- _What you need to do_
The answer must consist of every line in the data that contains "near".

- _Exercise materials_
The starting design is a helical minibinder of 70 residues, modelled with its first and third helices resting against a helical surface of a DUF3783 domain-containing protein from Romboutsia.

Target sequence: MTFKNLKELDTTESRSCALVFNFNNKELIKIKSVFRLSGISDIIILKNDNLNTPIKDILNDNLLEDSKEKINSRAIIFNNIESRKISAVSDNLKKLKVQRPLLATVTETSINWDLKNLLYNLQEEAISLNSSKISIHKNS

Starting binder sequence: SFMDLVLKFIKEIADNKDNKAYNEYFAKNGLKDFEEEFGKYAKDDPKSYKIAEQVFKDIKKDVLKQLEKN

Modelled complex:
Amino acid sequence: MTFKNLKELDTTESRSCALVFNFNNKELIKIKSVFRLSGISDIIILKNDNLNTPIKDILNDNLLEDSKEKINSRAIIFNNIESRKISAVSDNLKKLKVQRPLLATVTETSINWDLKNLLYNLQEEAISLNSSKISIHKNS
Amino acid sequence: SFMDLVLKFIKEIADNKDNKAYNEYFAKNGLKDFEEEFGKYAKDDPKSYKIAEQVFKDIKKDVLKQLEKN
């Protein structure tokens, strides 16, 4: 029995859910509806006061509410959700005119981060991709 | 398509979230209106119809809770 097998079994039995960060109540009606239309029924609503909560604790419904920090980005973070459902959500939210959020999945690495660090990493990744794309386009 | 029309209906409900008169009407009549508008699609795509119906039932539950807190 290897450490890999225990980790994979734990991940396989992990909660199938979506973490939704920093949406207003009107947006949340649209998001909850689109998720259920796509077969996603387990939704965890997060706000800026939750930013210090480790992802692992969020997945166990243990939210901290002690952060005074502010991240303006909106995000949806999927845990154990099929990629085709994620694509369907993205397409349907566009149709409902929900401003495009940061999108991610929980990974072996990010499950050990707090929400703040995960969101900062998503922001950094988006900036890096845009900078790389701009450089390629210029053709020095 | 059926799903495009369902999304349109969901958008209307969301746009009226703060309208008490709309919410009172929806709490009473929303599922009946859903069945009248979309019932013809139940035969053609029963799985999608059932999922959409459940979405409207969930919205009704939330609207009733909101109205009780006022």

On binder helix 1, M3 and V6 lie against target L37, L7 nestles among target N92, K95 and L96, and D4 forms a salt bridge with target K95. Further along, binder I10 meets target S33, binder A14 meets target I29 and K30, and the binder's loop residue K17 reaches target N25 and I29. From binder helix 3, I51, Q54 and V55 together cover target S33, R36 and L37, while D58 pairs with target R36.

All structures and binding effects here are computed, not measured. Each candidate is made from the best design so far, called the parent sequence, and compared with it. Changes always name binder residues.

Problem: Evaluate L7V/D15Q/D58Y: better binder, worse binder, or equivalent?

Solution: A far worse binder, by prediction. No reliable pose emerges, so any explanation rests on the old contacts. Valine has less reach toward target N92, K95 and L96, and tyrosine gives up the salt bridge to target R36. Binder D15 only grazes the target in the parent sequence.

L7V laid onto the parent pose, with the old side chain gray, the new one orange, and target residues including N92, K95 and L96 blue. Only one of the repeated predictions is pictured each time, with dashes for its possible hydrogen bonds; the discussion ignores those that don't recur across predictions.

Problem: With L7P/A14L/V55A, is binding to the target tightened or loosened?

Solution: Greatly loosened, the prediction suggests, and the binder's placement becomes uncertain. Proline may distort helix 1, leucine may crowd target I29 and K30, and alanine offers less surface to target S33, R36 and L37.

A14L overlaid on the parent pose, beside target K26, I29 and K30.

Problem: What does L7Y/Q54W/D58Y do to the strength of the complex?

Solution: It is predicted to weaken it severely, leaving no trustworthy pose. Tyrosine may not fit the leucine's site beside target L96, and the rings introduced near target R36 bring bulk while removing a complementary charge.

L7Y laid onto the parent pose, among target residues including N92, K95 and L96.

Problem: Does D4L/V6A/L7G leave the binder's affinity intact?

==

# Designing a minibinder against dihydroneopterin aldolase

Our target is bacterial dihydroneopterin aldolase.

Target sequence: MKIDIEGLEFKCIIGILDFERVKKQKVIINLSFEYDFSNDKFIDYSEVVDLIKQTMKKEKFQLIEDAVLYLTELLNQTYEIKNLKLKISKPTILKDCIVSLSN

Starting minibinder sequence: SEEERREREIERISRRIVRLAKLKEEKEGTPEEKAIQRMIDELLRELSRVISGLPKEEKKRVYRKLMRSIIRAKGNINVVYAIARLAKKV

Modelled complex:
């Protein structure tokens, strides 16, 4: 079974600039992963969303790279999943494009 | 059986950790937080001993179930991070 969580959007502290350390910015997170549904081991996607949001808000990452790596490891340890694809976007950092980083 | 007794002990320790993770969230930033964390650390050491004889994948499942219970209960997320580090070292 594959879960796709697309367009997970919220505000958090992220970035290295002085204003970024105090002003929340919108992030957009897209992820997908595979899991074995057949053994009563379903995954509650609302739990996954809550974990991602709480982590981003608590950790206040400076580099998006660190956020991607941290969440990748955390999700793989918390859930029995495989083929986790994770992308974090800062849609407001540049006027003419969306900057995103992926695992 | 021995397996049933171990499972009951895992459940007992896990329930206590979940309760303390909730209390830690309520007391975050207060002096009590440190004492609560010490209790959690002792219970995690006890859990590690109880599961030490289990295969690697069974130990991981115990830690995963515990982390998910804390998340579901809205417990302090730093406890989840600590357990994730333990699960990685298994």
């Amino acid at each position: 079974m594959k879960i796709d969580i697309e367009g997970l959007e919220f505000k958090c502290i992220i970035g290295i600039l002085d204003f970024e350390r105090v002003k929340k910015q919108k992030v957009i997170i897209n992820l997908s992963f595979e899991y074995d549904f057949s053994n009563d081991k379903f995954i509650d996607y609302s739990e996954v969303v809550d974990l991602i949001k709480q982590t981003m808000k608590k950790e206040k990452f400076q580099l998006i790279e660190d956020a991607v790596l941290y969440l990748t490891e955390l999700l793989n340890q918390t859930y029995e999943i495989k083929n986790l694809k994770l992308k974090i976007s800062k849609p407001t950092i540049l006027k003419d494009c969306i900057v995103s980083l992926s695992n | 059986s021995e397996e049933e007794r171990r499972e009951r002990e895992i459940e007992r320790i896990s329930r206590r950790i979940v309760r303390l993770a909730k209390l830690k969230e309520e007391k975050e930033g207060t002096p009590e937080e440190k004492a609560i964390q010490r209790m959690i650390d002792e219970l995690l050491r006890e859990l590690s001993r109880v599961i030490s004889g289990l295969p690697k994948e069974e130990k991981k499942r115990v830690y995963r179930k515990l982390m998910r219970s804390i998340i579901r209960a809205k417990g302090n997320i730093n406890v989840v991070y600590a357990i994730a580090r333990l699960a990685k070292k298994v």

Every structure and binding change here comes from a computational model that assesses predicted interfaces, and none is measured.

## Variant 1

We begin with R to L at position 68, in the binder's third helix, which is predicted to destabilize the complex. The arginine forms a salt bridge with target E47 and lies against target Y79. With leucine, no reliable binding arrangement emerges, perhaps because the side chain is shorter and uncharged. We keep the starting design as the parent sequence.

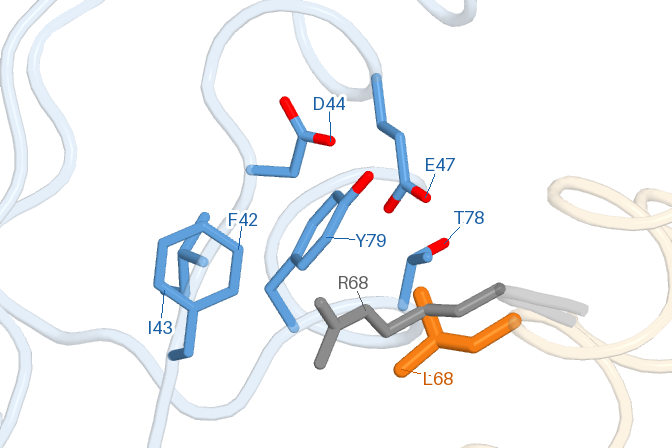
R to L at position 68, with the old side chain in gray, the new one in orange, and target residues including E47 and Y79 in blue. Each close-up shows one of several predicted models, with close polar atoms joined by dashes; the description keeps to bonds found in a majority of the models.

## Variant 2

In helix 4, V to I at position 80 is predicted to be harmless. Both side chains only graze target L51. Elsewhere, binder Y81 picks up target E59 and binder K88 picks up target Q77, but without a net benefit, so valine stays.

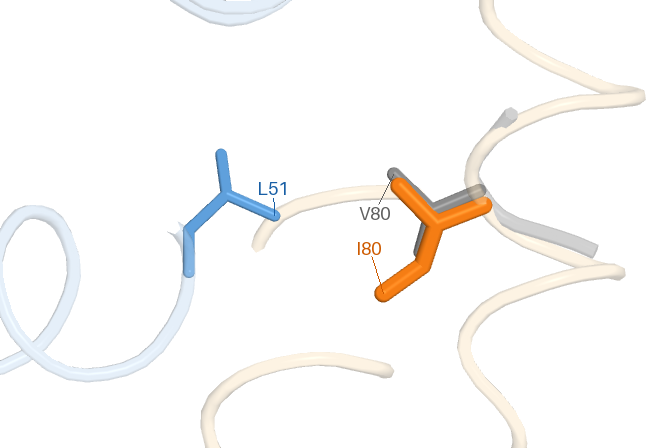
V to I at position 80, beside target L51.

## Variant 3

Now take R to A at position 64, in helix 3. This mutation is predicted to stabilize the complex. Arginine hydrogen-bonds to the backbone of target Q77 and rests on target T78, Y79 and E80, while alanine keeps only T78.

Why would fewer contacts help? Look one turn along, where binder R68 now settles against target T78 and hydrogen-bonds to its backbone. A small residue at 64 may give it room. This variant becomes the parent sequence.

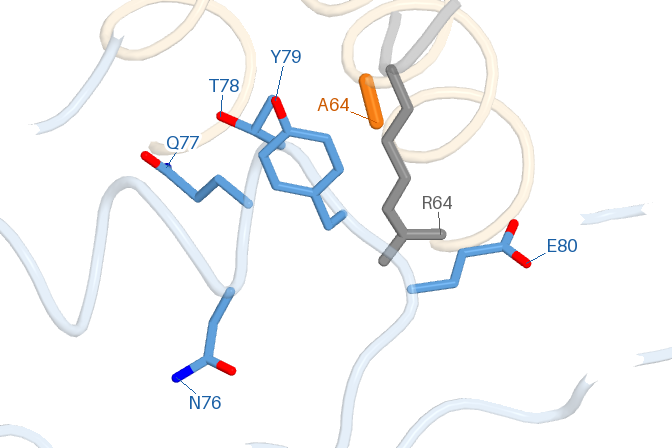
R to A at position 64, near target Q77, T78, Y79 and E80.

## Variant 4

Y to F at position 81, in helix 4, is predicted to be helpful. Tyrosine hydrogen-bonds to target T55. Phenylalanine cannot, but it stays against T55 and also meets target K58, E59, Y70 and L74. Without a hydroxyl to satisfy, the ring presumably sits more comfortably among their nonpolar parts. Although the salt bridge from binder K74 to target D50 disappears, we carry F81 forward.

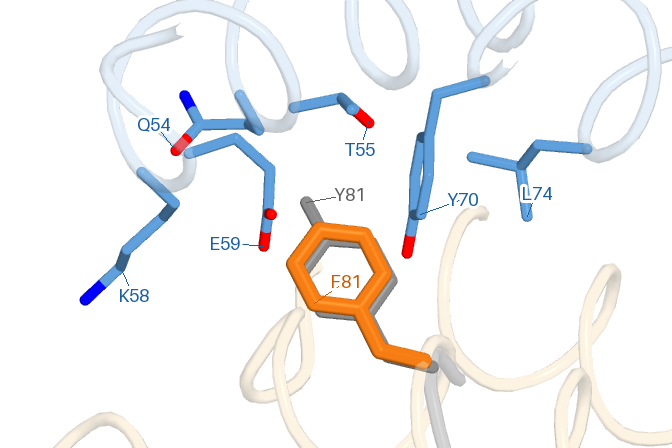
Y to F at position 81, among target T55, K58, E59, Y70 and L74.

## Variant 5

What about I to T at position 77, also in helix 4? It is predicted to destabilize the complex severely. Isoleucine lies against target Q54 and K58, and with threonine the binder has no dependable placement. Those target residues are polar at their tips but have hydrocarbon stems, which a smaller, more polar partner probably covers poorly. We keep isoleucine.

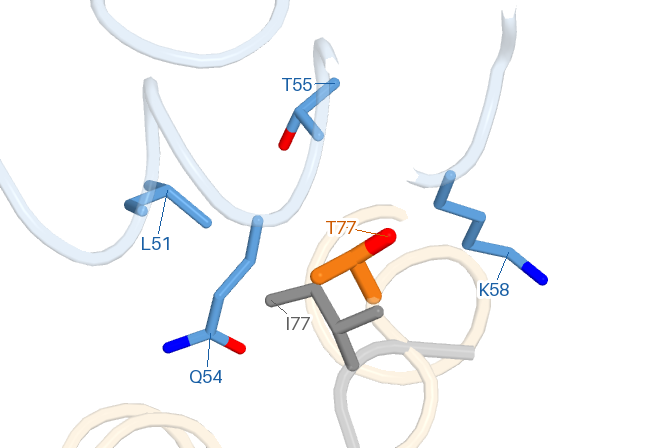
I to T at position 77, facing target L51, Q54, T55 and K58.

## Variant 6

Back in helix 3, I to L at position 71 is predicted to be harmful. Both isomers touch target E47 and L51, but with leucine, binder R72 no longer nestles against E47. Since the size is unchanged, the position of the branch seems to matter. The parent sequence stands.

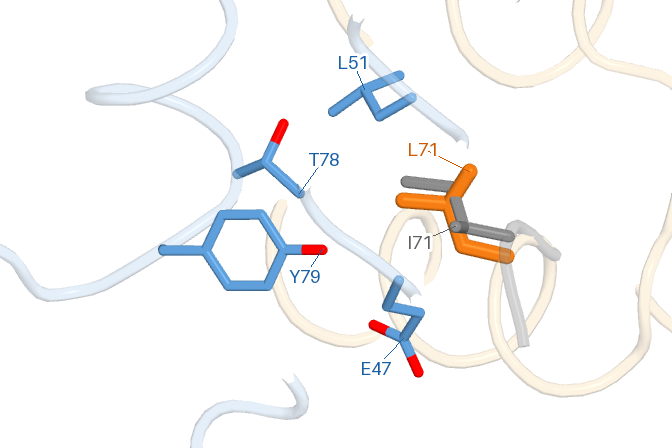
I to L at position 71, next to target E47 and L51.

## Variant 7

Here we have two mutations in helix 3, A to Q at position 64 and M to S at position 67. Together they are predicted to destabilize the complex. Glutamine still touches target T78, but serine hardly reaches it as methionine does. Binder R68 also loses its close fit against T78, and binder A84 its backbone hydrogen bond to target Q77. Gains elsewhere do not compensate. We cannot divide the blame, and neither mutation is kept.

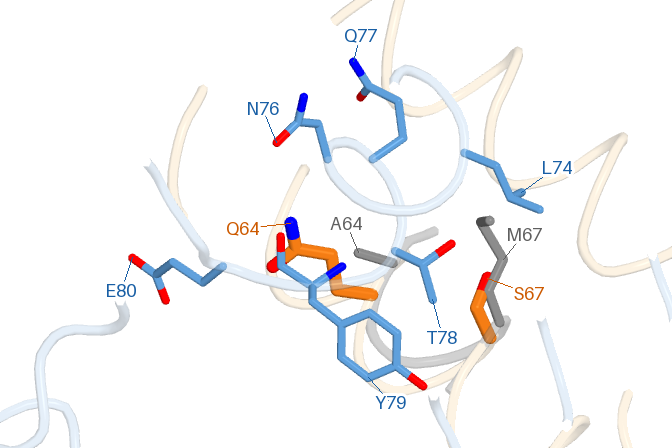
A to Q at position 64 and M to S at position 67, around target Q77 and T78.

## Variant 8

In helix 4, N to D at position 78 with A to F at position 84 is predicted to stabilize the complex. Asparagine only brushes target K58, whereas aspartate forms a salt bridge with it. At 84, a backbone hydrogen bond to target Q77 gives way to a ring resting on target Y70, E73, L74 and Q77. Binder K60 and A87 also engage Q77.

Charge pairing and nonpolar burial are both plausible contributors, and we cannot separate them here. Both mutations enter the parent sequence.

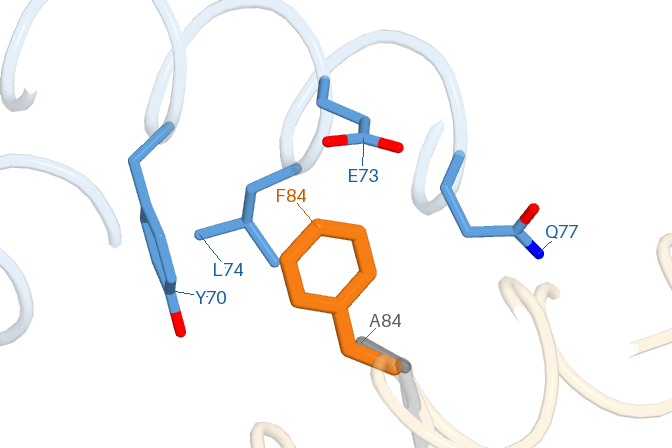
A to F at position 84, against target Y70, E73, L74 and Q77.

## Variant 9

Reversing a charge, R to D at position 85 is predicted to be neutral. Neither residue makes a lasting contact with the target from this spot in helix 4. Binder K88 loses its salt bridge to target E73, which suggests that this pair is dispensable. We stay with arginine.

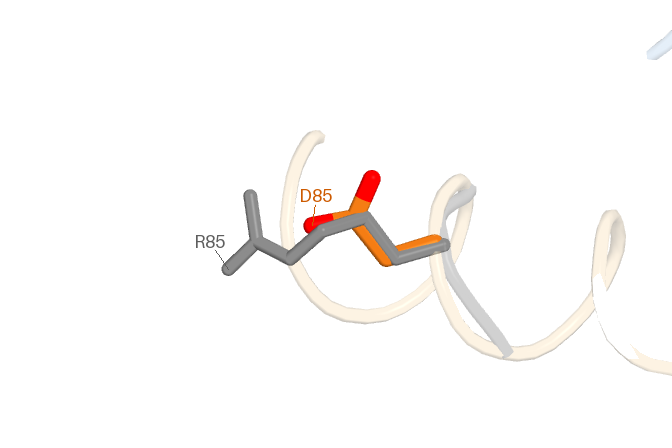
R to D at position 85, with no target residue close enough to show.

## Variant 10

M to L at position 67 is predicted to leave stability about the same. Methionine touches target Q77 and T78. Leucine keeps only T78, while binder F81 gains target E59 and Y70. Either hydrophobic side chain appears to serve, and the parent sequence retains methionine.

- _Response box_
Solution: It is predicted to weaken it severely, leaving no trustworthy pose. Tyrosine may not fit the leucine's site beside target L96, and the rings introduced near target R36 bring bulk while removing a complementary charge.
R to A at position 64, near target Q77, T78, Y79 and E80.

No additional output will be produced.